Sevgilerin üstüne yürürüz umud ile kaybetmemek için.
Sevgililerde korkar kaçıp saklanmak için duvarlar yaparlar. Neden kaçtıklarını anlamayız bile. Şartlar derler dinleriz, nasıl yani der gibi.
Şartsız severiz şartlı evlilikler için.
Ve kırılgan bir çok sevginin altında olumsuz şartlar yatar. Biz yaşamadan bilmeyiz olacakları.
Olumsuz şartlarda sevgiliyi kaybederiz. Sevdiğimizi bildiğimiz halde onun kaçmasını engelleyemeyiz.

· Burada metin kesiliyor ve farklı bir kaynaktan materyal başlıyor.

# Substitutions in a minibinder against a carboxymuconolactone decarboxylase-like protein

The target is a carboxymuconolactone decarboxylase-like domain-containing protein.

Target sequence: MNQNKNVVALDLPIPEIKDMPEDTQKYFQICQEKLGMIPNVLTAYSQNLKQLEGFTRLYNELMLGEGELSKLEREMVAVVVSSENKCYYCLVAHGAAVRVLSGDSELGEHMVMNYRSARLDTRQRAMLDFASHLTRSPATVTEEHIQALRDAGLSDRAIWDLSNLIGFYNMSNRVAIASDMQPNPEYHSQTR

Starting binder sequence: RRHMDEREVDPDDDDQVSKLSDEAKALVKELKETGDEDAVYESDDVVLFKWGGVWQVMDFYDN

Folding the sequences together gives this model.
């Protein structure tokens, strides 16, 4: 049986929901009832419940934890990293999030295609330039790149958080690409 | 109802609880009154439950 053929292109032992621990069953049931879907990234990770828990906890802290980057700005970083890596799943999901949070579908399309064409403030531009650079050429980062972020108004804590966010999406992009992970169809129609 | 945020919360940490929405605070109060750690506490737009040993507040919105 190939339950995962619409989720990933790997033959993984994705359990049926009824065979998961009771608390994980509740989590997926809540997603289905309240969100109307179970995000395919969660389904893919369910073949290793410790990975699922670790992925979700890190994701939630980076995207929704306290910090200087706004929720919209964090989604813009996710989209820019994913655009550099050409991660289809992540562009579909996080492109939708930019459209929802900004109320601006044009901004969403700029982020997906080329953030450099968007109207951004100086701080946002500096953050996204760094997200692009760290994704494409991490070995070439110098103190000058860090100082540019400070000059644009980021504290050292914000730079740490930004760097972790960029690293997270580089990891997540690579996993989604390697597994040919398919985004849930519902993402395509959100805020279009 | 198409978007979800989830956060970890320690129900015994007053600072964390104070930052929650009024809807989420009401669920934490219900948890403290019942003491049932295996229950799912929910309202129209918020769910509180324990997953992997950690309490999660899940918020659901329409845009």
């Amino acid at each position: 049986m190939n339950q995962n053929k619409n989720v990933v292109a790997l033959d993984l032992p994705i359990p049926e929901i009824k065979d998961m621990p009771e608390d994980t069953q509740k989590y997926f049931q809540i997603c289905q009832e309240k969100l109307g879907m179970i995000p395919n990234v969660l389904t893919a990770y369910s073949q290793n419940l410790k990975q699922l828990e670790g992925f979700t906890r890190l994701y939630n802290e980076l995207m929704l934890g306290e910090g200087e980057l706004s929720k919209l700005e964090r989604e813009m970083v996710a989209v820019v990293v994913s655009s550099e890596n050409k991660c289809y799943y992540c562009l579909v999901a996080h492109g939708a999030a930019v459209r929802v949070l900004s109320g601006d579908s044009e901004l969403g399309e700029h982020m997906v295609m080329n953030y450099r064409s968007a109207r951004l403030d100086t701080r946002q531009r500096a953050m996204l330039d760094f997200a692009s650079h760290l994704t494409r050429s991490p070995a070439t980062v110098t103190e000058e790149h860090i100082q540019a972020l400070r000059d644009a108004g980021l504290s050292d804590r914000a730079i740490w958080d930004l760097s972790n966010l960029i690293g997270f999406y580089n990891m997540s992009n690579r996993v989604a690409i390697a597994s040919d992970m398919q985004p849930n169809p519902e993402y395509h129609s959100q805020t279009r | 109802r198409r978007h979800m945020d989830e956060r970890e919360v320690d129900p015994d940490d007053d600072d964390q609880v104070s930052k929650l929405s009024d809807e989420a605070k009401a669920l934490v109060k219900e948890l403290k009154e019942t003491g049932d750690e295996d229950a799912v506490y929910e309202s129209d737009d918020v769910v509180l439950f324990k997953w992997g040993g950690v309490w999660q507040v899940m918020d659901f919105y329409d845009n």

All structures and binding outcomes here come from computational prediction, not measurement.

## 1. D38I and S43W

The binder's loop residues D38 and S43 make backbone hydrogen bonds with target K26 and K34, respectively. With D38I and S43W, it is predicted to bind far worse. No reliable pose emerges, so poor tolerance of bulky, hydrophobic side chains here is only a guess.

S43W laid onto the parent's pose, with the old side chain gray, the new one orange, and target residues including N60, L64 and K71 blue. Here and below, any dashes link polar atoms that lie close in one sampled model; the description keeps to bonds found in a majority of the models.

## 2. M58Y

Uzansak tutacak gibi oluruz, söylesek bir çift sevgi sözü ağlayacak gibi dururuz, anlam veremeyiz belki de kaçmalara, saklanmalara.
isteriz ki olsun, isteriz ki kaybetmeyelim, isteriz ki duygularımız duvarların arkasında zarar görmesin korunsun.
Hep isteriz, şartsız istekler sunarız.
Karşımıza olumsuz şartlar çıkınca kaybettik demek yerine, ısrar ederiz.Sevginin üstüne yürürüz sonunda ağlarız, duygularımız yaralanır, acıyı yaşarız ve kaybetmenin zararlarını görürüz.
Duvarların arkasına kaçanlara bakıyorum.
Arkalarında bıraktıkları yıkık kalblere, seven gönüllerin gel çağrısına, sözcükleri tırmalıyan sevgililere bakıyorum.
Sevilmek korkuttuğu gibi sevgiden de korkuyorum.